--- START ---
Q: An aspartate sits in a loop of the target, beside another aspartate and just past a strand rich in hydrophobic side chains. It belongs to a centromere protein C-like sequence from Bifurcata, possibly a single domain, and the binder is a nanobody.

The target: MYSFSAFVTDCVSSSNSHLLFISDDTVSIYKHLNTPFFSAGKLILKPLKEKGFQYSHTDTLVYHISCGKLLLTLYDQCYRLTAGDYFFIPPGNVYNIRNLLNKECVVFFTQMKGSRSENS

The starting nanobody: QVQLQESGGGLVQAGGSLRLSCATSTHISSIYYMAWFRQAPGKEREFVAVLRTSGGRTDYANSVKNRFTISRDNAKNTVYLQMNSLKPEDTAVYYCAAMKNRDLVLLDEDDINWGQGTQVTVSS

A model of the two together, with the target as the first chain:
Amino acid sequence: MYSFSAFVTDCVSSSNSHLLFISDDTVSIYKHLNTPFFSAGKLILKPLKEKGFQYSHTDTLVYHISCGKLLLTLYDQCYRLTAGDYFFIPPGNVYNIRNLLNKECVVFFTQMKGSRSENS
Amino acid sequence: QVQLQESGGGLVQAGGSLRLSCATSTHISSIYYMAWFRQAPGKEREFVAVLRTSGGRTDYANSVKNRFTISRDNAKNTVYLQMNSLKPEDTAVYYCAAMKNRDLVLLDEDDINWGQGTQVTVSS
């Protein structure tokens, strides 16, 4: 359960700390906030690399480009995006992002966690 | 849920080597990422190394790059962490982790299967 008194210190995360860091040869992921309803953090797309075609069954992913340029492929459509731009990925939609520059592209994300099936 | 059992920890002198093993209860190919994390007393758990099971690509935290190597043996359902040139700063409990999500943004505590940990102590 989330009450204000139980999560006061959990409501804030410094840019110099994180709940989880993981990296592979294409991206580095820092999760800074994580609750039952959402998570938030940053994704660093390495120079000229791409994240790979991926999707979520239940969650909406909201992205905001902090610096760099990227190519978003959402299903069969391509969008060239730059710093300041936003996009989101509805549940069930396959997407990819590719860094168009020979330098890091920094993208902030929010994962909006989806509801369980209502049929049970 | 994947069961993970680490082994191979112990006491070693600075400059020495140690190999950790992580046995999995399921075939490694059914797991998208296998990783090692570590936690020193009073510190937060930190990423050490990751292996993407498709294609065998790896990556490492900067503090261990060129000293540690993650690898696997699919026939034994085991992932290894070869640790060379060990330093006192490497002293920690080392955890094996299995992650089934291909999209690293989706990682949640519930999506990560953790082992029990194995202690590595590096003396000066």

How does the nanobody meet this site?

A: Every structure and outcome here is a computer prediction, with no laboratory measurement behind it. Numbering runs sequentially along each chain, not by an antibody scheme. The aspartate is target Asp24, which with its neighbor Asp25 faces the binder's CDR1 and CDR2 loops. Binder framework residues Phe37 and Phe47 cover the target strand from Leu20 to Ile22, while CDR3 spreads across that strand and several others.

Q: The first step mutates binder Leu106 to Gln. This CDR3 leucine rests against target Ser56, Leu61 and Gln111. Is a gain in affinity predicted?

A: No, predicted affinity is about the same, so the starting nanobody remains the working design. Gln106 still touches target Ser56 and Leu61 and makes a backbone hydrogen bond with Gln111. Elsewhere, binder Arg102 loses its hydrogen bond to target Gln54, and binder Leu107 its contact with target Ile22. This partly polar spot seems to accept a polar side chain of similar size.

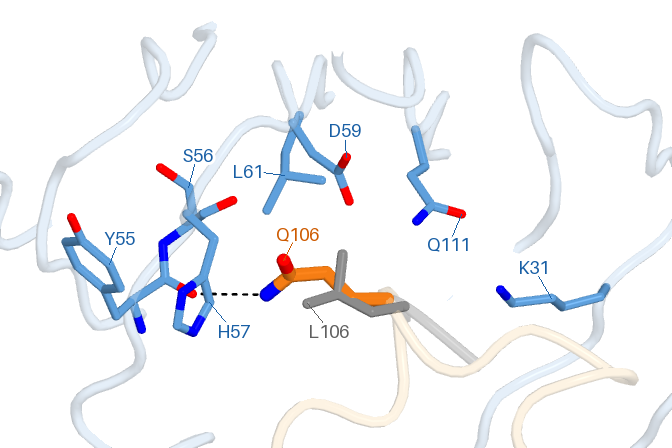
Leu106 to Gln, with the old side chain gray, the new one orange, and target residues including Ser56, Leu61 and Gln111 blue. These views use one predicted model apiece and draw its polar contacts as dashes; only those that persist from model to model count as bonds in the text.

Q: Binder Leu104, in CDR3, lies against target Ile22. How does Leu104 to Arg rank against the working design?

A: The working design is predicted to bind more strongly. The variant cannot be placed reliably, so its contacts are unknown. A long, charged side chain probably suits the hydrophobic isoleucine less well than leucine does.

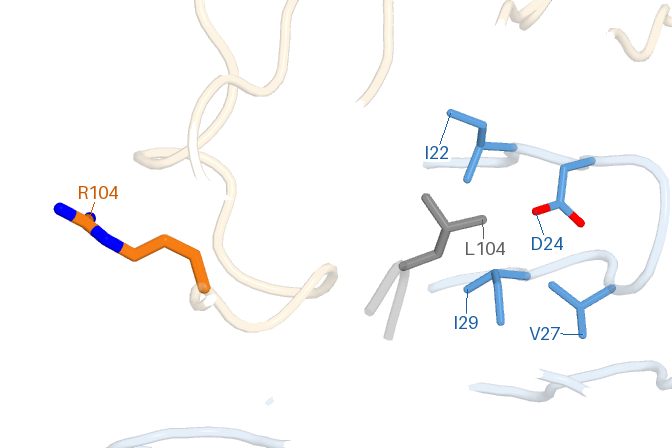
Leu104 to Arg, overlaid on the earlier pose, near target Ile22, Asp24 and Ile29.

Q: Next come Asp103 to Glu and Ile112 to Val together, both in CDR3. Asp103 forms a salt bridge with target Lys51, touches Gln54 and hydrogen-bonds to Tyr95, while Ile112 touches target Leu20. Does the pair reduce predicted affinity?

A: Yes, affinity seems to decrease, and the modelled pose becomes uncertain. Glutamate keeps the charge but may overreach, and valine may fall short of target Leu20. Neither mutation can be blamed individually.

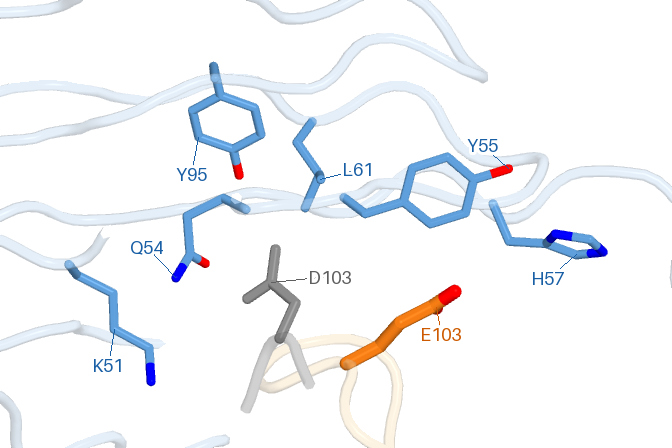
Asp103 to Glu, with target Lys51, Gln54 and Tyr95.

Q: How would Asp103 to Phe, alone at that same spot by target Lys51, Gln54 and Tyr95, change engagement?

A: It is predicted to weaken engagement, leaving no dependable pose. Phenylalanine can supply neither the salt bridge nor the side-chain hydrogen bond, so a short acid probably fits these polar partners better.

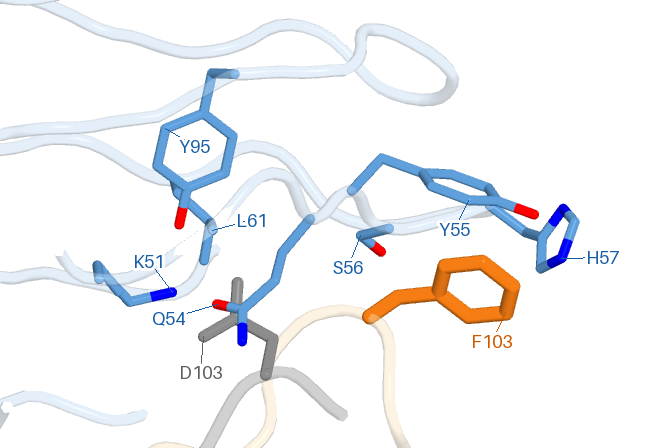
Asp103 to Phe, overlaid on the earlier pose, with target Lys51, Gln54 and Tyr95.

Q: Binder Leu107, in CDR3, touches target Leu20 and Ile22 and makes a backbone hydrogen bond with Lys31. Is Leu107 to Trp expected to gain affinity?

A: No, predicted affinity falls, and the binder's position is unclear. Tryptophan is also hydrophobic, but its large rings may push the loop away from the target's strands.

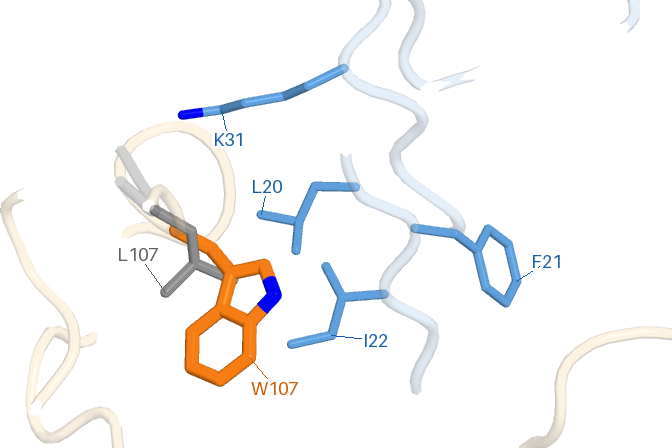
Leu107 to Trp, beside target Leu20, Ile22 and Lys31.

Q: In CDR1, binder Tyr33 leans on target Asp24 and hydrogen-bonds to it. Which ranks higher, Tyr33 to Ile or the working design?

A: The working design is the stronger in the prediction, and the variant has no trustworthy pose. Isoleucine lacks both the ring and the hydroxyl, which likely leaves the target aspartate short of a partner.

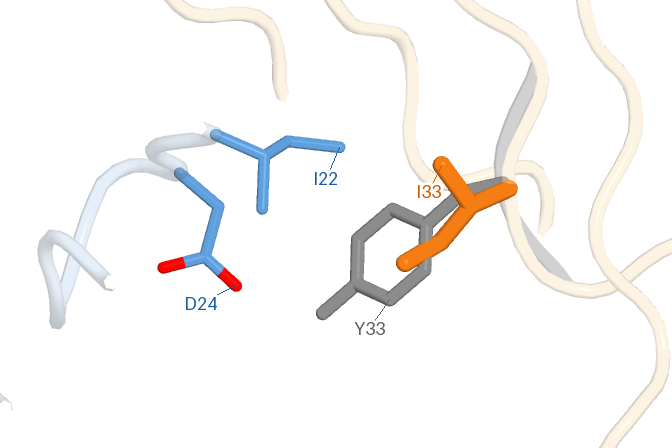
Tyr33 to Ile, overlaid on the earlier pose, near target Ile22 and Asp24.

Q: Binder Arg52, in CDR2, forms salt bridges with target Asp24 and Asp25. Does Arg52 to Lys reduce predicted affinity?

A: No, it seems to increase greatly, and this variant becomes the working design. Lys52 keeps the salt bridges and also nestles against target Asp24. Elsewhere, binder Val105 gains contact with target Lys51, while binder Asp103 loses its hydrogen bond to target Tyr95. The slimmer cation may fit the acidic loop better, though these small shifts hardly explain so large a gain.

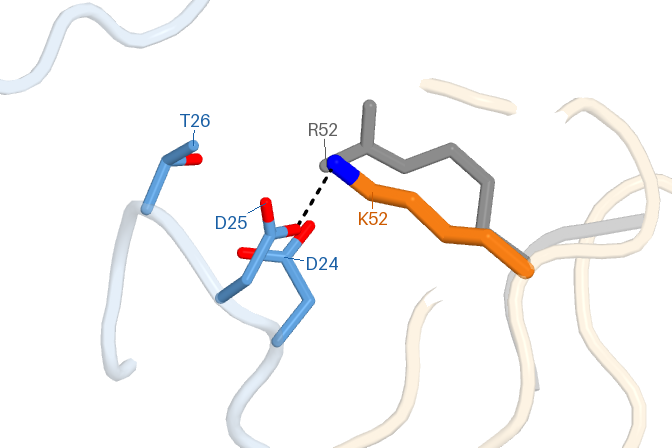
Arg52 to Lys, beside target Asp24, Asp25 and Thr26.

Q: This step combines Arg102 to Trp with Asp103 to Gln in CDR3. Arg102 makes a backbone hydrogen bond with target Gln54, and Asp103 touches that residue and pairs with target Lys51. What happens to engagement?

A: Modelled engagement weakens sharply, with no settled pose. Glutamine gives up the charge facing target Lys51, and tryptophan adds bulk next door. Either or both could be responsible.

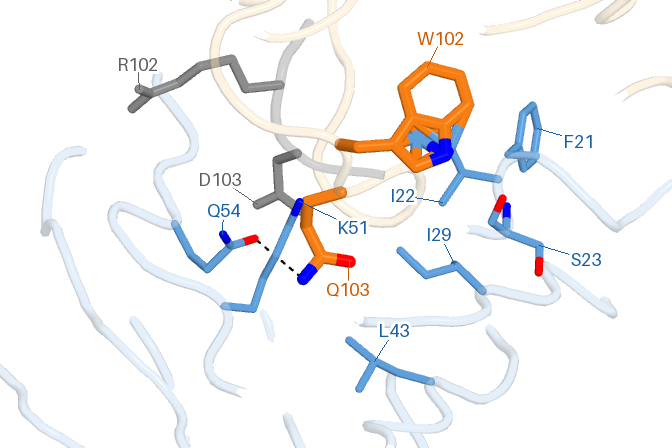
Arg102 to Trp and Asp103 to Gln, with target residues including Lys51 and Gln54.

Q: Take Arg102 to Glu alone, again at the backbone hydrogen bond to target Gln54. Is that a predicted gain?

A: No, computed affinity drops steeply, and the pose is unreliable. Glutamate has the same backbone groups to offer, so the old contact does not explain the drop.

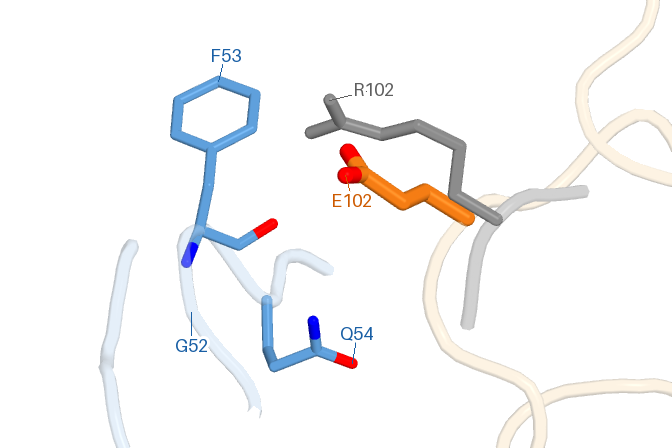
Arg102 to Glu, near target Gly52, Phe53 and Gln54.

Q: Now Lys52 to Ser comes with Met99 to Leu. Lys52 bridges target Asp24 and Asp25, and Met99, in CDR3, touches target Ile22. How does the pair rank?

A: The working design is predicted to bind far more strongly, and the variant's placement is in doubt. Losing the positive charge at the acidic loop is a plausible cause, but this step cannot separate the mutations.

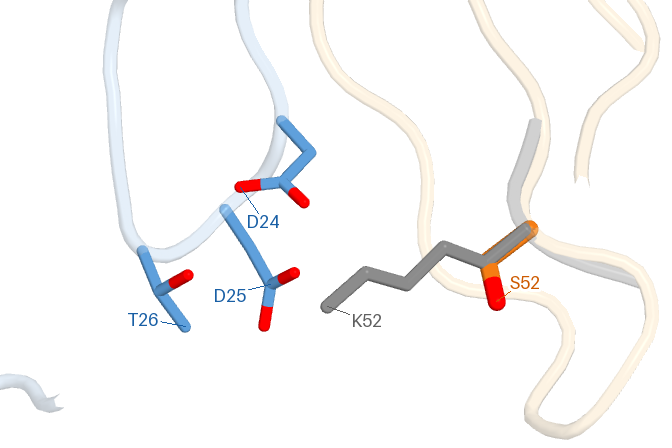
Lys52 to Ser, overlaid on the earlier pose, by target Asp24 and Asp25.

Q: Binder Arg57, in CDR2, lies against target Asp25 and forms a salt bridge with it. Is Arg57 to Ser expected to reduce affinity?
--- END ---
Copy out the lines above from the line containing "Q: Next come" through the line containing "Arg52 to Lys, beside", exactly, and keep the pictures out.

Q: Next come Asp103 to Glu and Ile112 to Val together, both in CDR3. Asp103 forms a salt bridge with target Lys51, touches Gln54 and hydrogen-bonds to Tyr95, while Ile112 touches target Leu20. Does the pair reduce predicted affinity?

A: Yes, affinity seems to decrease, and the modelled pose becomes uncertain. Glutamate keeps the charge but may overreach, and valine may fall short of target Leu20. Neither mutation can be blamed individually.

Asp103 to Glu, with target Lys51, Gln54 and Tyr95.

Q: How would Asp103 to Phe, alone at that same spot by target Lys51, Gln54 and Tyr95, change engagement?

A: It is predicted to weaken engagement, leaving no dependable pose. Phenylalanine can supply neither the salt bridge nor the side-chain hydrogen bond, so a short acid probably fits these polar partners better.

Asp103 to Phe, overlaid on the earlier pose, with target Lys51, Gln54 and Tyr95.

Q: Binder Leu107, in CDR3, touches target Leu20 and Ile22 and makes a backbone hydrogen bond with Lys31. Is Leu107 to Trp expected to gain affinity?

A: No, predicted affinity falls, and the binder's position is unclear. Tryptophan is also hydrophobic, but its large rings may push the loop away from the target's strands.

Leu107 to Trp, beside target Leu20, Ile22 and Lys31.

Q: In CDR1, binder Tyr33 leans on target Asp24 and hydrogen-bonds to it. Which ranks higher, Tyr33 to Ile or the working design?

A: The working design is the stronger in the prediction, and the variant has no trustworthy pose. Isoleucine lacks both the ring and the hydroxyl, which likely leaves the target aspartate short of a partner.

Tyr33 to Ile, overlaid on the earlier pose, near target Ile22 and Asp24.

Q: Binder Arg52, in CDR2, forms salt bridges with target Asp24 and Asp25. Does Arg52 to Lys reduce predicted affinity?

A: No, it seems to increase greatly, and this variant becomes the working design. Lys52 keeps the salt bridges and also nestles against target Asp24. Elsewhere, binder Val105 gains contact with target Lys51, while binder Asp103 loses its hydrogen bond to target Tyr95. The slimmer cation may fit the acidic loop better, though these small shifts hardly explain so large a gain.

Arg52 to Lys, beside target Asp24, Asp25 and Thr26.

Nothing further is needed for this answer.